I’ve recently switched a bunch of my projects over to SCRU128 (Sortable, Clock and Random number-based Unique identifier), replacing UUIDv4 and earlier experiments with ULID and KSUID, and it’s been one of those small changes that quietly improves everything.

Rationale #

Traditional UUIDv4 provides strong uniqueness but lacks temporal ordering, leading to index fragmentation and poor locality for time-based database queries. There are alternatives like ULID which offer millisecond timestamps and basic monotonicity, but their 80-bit randomness can result in non-strict ordering under high-frequency generation. KSUID, originally authored in 2017 by Segment, provides 128 random bits but uses 160 bits altogether, has relatively poor timestamp resolution, and is longer with its 27-character strings.

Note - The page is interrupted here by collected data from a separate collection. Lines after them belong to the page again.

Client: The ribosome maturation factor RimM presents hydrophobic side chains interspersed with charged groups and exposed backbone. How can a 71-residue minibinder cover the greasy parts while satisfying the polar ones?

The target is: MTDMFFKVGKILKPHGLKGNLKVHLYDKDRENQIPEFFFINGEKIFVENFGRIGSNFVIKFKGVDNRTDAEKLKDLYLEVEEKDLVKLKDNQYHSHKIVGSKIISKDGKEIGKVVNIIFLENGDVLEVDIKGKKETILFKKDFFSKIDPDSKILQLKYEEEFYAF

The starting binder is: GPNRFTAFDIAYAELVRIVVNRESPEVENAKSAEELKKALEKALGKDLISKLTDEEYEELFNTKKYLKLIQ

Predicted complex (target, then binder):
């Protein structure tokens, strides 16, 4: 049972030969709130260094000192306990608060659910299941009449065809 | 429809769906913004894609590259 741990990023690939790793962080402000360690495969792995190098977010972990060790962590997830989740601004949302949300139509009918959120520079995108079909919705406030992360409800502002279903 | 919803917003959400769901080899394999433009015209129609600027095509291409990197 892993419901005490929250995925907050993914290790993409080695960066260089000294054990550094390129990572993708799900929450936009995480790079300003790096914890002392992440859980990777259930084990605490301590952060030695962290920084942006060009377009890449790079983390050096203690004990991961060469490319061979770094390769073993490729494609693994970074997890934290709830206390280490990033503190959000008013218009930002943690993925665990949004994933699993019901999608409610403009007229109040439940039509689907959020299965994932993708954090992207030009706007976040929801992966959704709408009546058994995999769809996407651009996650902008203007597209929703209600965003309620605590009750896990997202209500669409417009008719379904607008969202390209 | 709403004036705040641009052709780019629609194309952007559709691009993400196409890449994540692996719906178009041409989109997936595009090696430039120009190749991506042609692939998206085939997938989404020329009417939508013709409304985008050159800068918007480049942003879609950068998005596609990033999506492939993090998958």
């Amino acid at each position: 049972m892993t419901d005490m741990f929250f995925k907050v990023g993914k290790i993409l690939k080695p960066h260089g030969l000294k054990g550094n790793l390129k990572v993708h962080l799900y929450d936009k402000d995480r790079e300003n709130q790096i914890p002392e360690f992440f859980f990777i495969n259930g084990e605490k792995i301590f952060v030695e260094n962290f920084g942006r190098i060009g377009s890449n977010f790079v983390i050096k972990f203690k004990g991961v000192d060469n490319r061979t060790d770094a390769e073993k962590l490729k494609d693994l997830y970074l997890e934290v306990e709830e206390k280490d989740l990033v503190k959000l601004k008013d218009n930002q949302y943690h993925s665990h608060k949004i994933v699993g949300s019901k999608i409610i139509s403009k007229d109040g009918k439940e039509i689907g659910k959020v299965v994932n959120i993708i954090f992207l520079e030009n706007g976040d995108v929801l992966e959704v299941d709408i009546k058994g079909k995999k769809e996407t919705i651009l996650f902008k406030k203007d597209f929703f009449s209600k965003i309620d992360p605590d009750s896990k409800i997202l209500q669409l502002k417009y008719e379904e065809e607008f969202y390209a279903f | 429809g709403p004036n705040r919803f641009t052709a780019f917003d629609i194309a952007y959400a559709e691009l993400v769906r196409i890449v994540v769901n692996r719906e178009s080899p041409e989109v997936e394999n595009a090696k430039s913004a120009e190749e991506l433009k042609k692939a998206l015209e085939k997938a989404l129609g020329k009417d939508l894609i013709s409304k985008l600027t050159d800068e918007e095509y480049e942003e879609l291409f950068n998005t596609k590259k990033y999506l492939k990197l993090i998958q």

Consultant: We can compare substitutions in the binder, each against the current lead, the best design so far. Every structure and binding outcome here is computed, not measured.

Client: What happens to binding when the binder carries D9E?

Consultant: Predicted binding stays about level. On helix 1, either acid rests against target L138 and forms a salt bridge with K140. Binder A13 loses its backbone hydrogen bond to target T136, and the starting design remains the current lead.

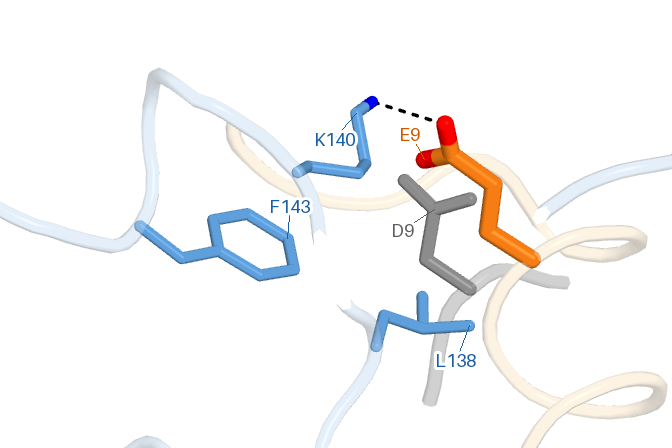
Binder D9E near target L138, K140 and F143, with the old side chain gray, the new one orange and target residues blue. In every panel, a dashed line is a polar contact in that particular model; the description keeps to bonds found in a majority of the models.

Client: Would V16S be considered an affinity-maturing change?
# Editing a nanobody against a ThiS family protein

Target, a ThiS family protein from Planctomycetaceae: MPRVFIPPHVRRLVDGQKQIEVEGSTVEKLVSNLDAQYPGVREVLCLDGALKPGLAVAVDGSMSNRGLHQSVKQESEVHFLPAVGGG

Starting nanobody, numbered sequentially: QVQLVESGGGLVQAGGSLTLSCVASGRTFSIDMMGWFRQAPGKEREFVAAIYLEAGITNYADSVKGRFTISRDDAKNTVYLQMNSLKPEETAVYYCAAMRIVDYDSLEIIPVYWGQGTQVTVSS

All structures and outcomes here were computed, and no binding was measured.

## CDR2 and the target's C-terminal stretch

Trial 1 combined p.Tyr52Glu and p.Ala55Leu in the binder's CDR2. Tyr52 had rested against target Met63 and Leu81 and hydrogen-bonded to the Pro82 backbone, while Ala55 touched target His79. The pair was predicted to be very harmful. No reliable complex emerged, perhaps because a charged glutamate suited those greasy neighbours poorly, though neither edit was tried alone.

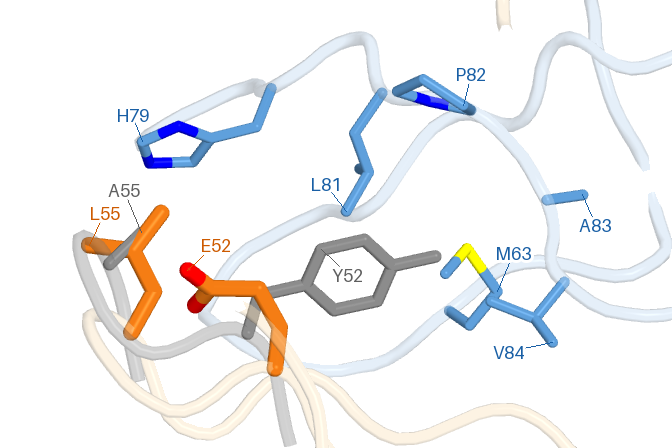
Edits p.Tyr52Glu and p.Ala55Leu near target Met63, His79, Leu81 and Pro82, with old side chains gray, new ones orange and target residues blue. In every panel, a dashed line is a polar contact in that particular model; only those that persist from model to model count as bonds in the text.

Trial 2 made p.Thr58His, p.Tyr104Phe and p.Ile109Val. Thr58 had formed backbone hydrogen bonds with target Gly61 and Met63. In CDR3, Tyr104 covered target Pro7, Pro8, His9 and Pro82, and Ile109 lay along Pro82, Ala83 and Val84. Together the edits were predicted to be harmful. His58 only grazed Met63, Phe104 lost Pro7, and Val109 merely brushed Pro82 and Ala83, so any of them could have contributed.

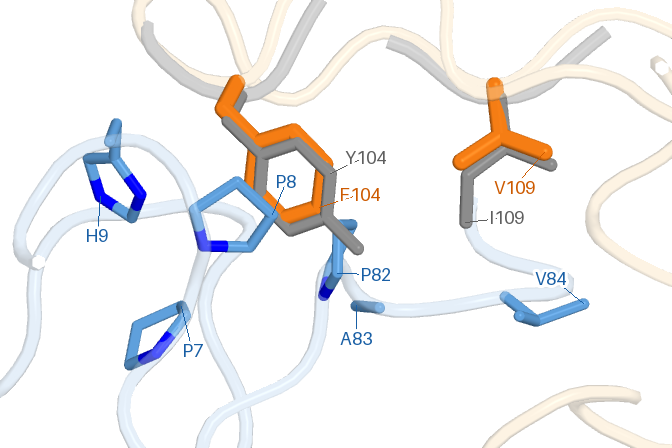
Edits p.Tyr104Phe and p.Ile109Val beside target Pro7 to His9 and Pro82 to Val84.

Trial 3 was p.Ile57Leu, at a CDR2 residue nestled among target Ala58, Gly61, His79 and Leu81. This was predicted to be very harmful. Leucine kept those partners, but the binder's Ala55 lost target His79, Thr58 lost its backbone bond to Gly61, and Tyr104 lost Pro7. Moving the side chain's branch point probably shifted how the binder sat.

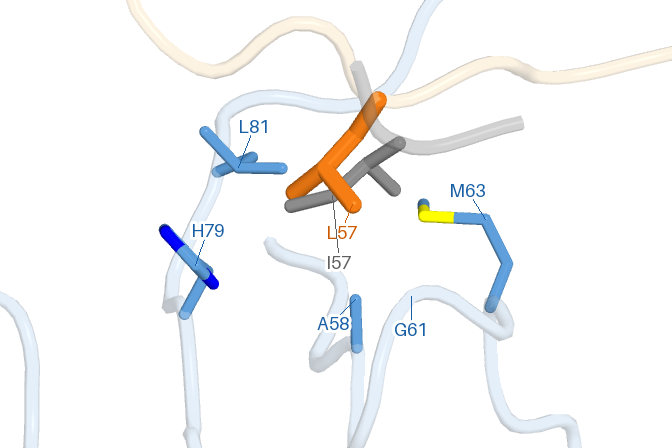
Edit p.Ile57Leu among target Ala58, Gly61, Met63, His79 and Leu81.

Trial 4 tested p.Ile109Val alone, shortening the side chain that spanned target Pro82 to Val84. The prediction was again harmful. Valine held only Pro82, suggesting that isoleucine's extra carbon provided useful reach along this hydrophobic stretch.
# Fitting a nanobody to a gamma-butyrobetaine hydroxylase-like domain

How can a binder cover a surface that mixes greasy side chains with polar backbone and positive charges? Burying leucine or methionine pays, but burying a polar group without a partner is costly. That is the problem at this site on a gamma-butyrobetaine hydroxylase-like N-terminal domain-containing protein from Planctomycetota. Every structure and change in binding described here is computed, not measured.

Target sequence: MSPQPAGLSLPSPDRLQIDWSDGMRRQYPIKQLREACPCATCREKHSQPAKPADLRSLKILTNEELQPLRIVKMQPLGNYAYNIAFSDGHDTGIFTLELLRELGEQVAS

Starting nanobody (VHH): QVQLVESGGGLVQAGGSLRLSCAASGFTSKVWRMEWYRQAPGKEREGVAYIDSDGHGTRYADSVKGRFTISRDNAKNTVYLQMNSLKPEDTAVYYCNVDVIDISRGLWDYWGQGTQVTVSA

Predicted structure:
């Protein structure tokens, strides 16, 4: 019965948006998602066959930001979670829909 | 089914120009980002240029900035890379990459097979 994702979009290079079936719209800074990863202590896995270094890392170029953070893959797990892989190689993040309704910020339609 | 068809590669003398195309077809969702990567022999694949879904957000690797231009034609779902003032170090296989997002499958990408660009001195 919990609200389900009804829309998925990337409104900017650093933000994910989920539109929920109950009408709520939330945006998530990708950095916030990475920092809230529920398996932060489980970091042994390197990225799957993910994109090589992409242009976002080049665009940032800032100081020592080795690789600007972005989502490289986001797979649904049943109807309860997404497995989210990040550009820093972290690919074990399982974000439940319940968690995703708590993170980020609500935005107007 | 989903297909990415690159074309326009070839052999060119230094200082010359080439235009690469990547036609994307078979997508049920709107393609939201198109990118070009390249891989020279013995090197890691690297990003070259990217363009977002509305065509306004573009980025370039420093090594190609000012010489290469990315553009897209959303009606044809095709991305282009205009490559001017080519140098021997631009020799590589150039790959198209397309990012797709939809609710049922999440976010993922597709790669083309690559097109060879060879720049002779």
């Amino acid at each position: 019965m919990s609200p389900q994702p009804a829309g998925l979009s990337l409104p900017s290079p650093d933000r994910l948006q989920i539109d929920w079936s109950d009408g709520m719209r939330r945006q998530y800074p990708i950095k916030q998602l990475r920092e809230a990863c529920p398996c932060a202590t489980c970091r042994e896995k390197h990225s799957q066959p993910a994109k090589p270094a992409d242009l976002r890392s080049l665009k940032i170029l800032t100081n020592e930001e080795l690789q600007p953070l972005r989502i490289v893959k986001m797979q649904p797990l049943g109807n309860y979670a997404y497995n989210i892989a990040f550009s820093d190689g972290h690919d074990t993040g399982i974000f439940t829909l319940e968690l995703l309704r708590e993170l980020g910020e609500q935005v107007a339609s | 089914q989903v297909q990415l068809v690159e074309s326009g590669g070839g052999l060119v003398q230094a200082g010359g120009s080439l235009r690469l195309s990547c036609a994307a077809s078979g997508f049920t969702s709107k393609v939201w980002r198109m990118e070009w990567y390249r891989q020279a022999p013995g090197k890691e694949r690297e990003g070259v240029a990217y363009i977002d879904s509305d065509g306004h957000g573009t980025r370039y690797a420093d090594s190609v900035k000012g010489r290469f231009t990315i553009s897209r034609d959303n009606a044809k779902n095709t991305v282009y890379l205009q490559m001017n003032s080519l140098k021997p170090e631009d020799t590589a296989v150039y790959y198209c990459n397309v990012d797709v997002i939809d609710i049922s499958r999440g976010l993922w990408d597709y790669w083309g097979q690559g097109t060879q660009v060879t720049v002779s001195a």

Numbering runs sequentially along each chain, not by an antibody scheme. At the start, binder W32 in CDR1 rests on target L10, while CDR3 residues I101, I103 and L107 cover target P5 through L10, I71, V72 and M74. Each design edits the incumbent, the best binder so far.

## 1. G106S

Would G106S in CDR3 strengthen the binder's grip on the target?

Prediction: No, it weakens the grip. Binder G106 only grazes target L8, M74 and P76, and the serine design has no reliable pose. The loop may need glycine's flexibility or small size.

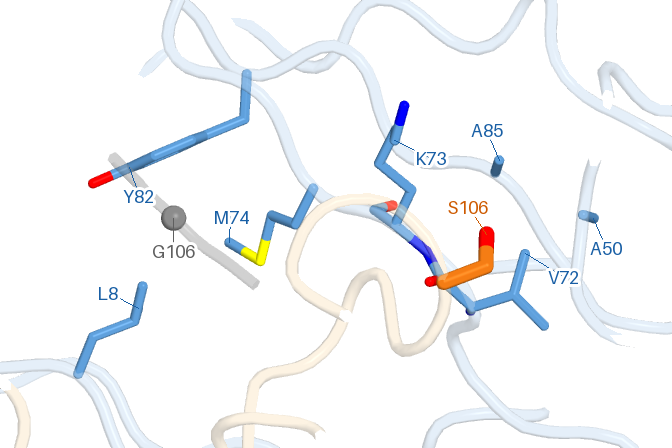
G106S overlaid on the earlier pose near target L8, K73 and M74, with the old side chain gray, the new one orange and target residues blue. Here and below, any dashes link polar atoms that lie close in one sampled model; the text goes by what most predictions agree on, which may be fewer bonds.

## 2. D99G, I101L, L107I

SCRU128 deals with these limitations while maintaining a 128-bit size:

  • 48-bit Unix millisecond timestamp (range: 1970 to 10889).
  • 80-bit layered randomness (24-bit counter_hi randomized per second, 24-bit counter_lo for per-millisecond increments, 32-bit fresh entropy).
  • Guarantees strict monotonic ordering within the same millisecond, supporting up to about 281 trillion time-ordered IDs per millisecond.
  • 25-digit Base36 textual representation (case-insensitive, lexicographically sortable).
  • Binary form is a 128-bit unsigned integer, also sortable chronologically.

Benefits & Drawbacks #

Benefits:

  • Storage and index size match UUID (16 bytes binary, 25 characters text).
  • Strong monotonicity handles high-throughput bursts better than ULID.
  • Decentralized generation with negligible collision risk.

Drawbacks:

  • Brief pauses during significant clock rollbacks (which is handled gracefully in implementations).
  • Less popular and newer compared to UUID/ULID, which means people might need a quick explanation.

Conclusion & Spec #

Overall, SCRU128 provides a balanced, UUID-compatible upgrade for applications needing time-sortable, monotonically increasing identifiers without coordination.